Putin was right when he said Wednesday that spy wars “cannot be shut down.” But a government that can afford to wait wins more often than it loses. The Russian spy operations are too transparent to Putin’s adversaries to be of any help to him. They’re so painfully incompetent that they undermine Putin’s domestic support, even as many Russians are grumbling about a sharp retirement-age increase he signed into effect on Wednesday.
The Russian president doesn’t have a reputation as a lovable bungler; his propaganda machine has honed an image of ruthless efficiency and cunning. The Russian leader doesn’t have the Teflon coating of a Donald Trump, who can make one misstep after another and still keep his support base. The Russian president can’t afford to look fallible, but he increasingly does. Simply trying to wait out one unfavorable news cycle after another won’t fix the problem.

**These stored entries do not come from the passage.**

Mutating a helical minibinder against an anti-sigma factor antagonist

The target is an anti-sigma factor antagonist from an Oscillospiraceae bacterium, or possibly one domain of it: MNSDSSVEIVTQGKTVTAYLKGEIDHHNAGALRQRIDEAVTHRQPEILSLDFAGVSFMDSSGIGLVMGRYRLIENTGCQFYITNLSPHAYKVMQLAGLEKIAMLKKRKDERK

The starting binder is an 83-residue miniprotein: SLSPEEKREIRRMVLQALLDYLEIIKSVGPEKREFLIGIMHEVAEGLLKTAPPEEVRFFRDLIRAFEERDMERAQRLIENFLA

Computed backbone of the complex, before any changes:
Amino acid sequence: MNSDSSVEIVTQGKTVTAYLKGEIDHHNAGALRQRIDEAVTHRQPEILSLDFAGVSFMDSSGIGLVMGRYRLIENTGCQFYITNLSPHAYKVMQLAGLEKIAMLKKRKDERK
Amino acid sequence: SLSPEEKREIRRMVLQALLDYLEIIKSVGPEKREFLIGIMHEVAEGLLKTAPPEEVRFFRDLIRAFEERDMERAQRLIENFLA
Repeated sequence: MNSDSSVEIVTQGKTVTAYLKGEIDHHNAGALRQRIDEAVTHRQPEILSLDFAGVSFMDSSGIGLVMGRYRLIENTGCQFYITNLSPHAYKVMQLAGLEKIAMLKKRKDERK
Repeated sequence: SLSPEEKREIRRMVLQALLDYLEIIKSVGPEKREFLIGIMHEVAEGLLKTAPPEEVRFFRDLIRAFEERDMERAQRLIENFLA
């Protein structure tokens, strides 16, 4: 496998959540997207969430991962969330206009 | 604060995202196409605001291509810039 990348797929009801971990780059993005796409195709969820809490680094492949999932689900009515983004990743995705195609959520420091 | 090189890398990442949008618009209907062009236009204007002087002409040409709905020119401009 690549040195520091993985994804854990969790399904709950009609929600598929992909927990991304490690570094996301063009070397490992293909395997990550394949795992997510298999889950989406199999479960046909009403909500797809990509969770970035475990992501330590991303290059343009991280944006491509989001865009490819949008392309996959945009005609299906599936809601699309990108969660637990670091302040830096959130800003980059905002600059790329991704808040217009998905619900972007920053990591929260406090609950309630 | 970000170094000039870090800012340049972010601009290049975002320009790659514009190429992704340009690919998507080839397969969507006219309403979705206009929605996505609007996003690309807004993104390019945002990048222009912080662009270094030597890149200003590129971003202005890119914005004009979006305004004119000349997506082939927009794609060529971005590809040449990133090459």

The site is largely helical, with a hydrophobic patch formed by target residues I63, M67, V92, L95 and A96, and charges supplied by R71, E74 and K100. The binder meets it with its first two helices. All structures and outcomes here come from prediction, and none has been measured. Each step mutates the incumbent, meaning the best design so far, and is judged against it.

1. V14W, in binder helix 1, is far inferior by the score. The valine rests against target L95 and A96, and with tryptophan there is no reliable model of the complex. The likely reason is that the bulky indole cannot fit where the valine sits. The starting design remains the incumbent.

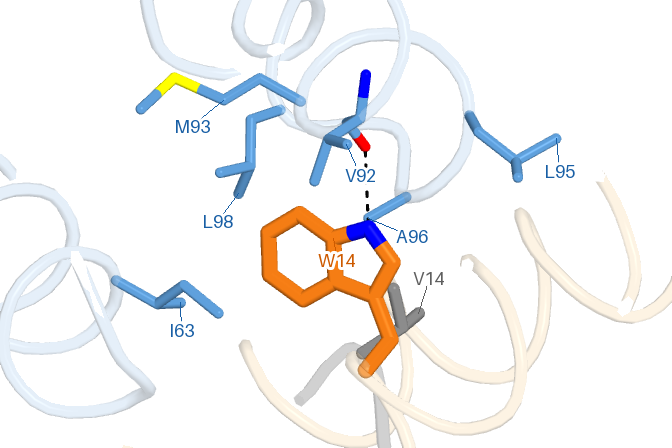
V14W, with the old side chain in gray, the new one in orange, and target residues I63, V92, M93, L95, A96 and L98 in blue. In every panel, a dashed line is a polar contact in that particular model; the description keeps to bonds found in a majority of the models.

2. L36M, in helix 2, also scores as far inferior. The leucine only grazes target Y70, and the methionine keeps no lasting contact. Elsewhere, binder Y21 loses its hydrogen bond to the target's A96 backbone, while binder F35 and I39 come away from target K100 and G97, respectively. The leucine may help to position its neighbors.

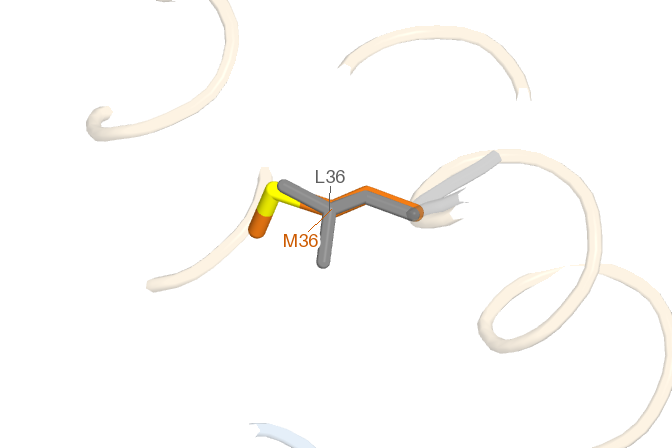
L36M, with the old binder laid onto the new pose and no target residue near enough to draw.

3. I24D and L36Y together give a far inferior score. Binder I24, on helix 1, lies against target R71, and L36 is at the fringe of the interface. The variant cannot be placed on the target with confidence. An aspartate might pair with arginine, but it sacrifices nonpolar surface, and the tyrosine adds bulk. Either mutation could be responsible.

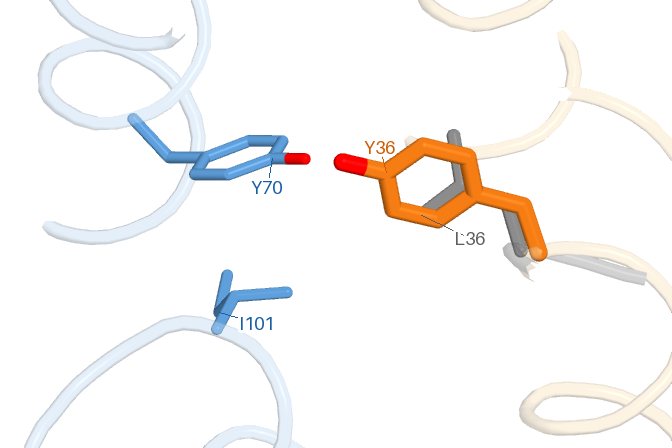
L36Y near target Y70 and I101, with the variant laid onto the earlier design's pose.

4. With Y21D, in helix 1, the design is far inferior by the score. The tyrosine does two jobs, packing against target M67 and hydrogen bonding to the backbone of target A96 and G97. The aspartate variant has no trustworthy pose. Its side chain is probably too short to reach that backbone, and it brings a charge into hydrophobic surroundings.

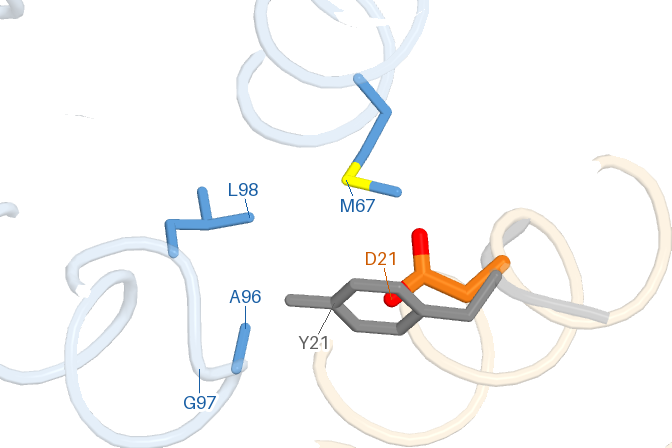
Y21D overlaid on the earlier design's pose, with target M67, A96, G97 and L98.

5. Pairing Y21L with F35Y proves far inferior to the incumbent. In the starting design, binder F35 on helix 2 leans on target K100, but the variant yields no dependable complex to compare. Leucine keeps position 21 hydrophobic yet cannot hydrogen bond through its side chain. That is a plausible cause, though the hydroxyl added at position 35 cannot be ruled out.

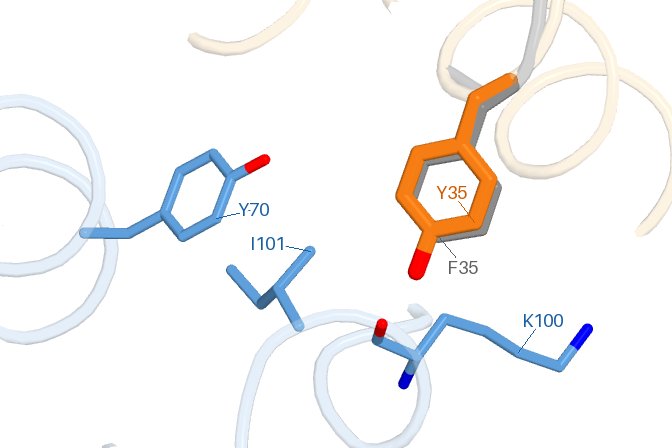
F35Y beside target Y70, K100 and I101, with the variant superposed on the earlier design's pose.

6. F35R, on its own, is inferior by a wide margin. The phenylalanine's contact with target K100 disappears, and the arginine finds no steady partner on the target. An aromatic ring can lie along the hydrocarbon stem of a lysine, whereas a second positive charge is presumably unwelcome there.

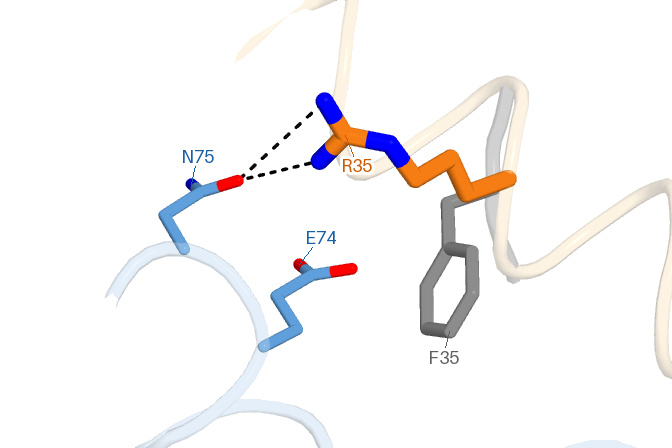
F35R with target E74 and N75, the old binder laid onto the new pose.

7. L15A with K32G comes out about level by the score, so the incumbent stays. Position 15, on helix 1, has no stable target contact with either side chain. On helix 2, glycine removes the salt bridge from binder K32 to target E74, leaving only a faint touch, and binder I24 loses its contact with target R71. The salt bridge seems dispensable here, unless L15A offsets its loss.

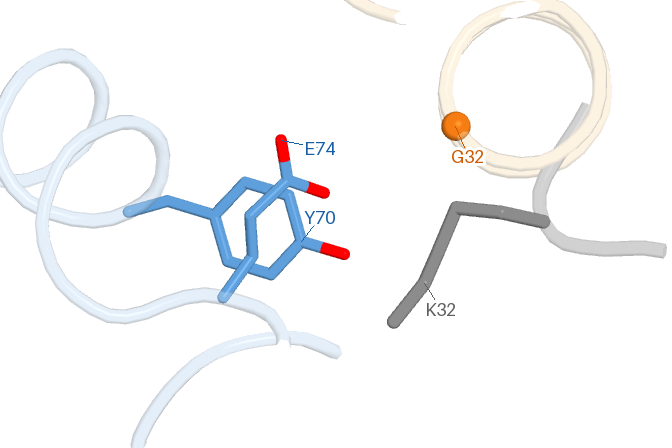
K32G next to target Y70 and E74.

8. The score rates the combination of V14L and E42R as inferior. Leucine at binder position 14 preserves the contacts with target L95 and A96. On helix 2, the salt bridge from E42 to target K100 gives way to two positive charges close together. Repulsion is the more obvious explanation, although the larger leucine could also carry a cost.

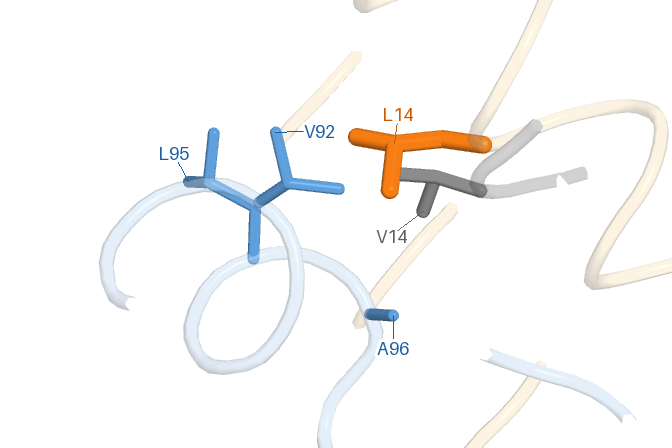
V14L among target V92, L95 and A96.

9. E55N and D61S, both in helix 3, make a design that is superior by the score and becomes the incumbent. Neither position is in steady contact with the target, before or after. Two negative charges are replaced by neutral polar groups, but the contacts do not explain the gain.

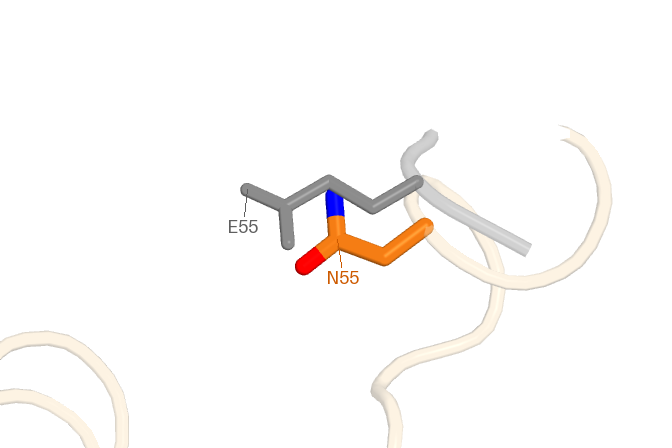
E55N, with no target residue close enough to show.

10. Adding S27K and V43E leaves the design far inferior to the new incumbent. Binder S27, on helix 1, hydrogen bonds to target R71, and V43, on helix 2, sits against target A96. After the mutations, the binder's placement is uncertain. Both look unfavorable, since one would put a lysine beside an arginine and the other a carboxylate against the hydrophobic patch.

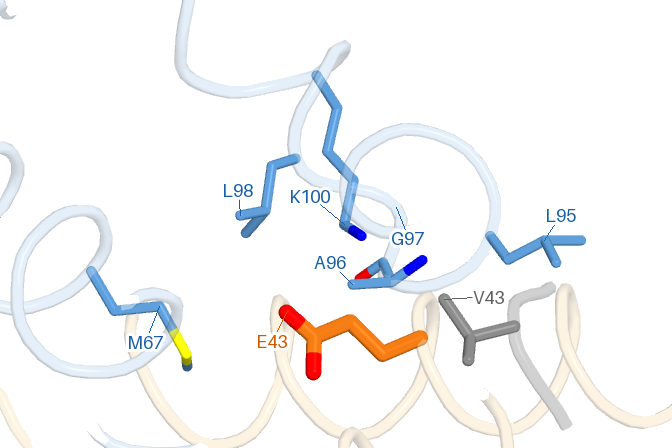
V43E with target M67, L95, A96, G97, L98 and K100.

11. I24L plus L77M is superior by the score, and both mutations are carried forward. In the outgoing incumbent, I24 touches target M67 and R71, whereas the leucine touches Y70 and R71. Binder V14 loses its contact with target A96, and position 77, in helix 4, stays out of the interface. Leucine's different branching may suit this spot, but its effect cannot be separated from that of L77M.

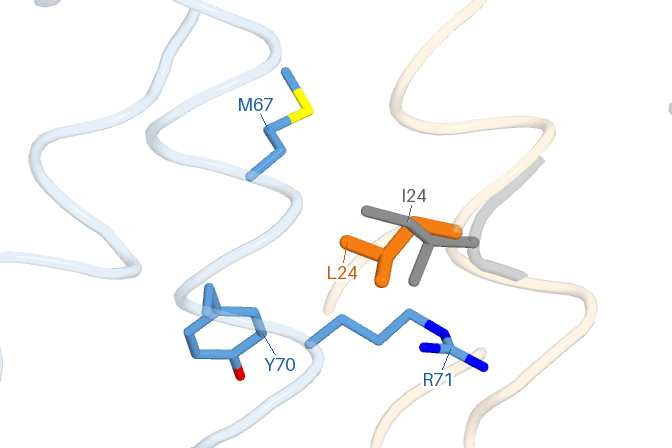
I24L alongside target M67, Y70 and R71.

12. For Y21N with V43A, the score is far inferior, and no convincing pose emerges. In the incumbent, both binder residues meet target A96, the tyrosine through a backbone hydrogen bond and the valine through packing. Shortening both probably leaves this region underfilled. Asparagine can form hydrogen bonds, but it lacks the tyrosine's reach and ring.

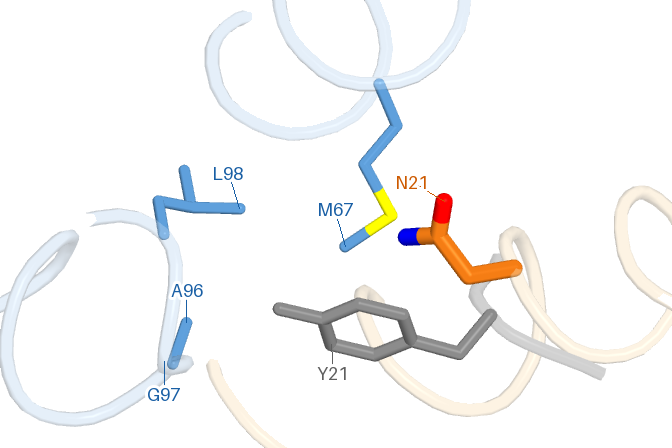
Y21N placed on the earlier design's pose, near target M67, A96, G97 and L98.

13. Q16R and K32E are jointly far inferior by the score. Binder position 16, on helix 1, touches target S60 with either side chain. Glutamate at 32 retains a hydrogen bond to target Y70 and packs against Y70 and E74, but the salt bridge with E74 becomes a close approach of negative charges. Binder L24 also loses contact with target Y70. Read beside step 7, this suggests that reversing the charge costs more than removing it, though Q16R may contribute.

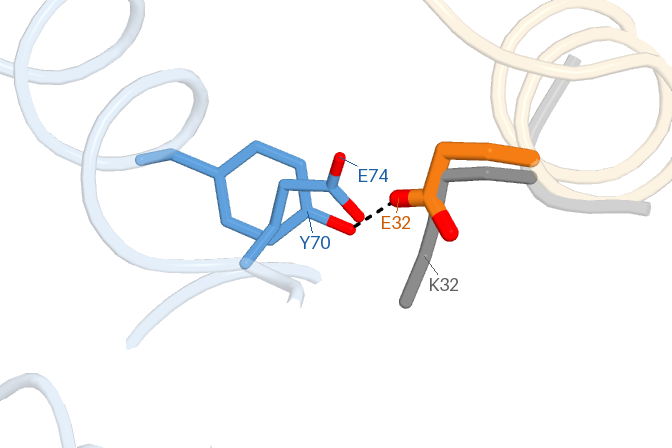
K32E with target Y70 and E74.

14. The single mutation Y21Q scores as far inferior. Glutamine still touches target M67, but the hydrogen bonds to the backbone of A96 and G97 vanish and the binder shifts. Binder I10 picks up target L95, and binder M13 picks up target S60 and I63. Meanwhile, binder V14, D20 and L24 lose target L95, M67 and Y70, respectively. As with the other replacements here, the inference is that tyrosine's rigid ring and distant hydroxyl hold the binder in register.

Putin has more than five years left in what is likely to be his last presidency. I don’t know which prospect is scarier: That he will realize passivity works against him and start making even riskier moves, or that he’ll retreat further into his shell, leaving the various corrupt cliques in the Russian elite to fight it out. Both could have disastrous consequences for Russia the country, as opposed to Russia the political regime.
The most unlikely scenario is that Putin ends the ham-handed spy operations and looks for better, smarter ways for Russia to assert itself internationally.
Leonid Bershidsky is a Bloomberg Opinion columnist covering European politics and business. He was the founding editor of the Russian business daily Vedomosti and founded the opinion website Slon.ru. The views expressed in opinion pieces do not necessarily reflect the editorial position of The Moscow Times.